YOUR GOAL
Work through the data below and copy out every line where "MGRKAKGDRHTIFTSMPTEAAQIVKAEASKLGCYIGDYIGWVVCDHFNVPAEVPLGEVTDHPEPAPTADGRVKYRAMIPREAADRVIPEAERRGNSLGDYVAKILCDRFGVPFEPRVKKKALRAWQMAGEAREQLPMTG" is found.
BEGIN
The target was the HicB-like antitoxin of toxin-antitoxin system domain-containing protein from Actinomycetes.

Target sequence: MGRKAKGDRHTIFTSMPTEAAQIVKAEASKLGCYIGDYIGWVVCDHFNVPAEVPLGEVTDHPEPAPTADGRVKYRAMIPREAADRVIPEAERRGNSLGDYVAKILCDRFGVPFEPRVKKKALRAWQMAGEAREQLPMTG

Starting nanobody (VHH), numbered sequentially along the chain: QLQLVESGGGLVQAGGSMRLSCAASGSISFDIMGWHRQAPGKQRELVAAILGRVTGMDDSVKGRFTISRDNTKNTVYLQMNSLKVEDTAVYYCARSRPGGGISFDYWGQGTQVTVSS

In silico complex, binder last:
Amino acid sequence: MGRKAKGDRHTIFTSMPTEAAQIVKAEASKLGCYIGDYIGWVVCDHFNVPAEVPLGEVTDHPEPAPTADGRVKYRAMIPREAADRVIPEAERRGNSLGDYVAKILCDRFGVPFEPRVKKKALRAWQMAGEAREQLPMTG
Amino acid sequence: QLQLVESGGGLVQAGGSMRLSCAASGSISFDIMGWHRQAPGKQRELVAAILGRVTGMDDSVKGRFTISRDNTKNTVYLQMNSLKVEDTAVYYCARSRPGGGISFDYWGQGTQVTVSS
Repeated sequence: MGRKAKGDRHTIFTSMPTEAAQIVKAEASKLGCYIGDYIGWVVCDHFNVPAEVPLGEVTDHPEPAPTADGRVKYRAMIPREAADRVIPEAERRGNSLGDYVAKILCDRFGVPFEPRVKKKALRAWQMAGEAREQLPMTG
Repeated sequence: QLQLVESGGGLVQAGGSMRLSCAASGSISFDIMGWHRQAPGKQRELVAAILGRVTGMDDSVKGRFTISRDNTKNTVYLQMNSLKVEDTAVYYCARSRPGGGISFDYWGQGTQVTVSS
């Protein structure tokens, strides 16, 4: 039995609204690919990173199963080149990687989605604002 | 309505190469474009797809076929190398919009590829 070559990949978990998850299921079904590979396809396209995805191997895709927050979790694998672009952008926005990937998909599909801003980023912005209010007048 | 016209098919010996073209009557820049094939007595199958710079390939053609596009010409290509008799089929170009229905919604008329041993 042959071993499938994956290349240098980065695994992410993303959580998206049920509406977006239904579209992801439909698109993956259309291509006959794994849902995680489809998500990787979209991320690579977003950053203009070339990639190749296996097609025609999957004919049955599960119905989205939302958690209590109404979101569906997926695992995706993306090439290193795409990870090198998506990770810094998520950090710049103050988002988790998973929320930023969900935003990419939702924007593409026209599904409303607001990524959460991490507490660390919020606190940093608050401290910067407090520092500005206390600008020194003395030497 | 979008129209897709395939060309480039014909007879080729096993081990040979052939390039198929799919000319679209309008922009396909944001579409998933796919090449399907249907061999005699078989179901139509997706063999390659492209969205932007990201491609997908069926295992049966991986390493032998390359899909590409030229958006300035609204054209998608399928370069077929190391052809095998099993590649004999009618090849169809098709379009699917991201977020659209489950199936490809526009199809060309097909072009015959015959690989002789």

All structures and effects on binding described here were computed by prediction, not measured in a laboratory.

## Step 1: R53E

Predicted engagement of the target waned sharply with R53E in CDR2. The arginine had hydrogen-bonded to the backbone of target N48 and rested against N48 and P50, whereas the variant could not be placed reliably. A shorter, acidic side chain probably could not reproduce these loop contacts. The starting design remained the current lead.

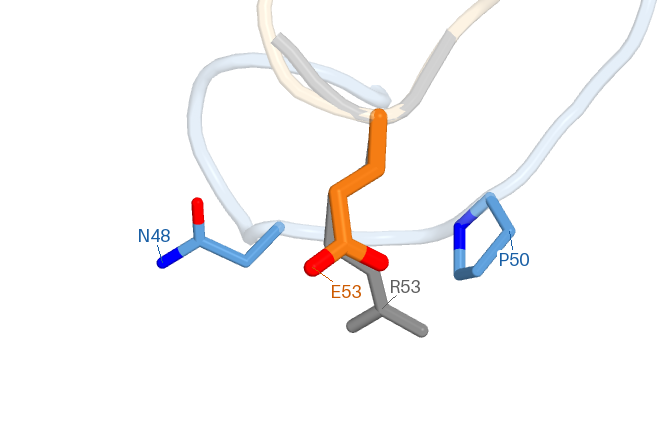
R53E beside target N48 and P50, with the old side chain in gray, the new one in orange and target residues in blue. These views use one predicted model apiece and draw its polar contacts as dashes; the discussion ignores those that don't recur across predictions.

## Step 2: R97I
END
RESULT FOR THIS EXERCISE
Target sequence: MGRKAKGDRHTIFTSMPTEAAQIVKAEASKLGCYIGDYIGWVVCDHFNVPAEVPLGEVTDHPEPAPTADGRVKYRAMIPREAADRVIPEAERRGNSLGDYVAKILCDRFGVPFEPRVKKKALRAWQMAGEAREQLPMTG
Amino acid sequence: MGRKAKGDRHTIFTSMPTEAAQIVKAEASKLGCYIGDYIGWVVCDHFNVPAEVPLGEVTDHPEPAPTADGRVKYRAMIPREAADRVIPEAERRGNSLGDYVAKILCDRFGVPFEPRVKKKALRAWQMAGEAREQLPMTG
Repeated sequence: MGRKAKGDRHTIFTSMPTEAAQIVKAEASKLGCYIGDYIGWVVCDHFNVPAEVPLGEVTDHPEPAPTADGRVKYRAMIPREAADRVIPEAERRGNSLGDYVAKILCDRFGVPFEPRVKKKALRAWQMAGEAREQLPMTG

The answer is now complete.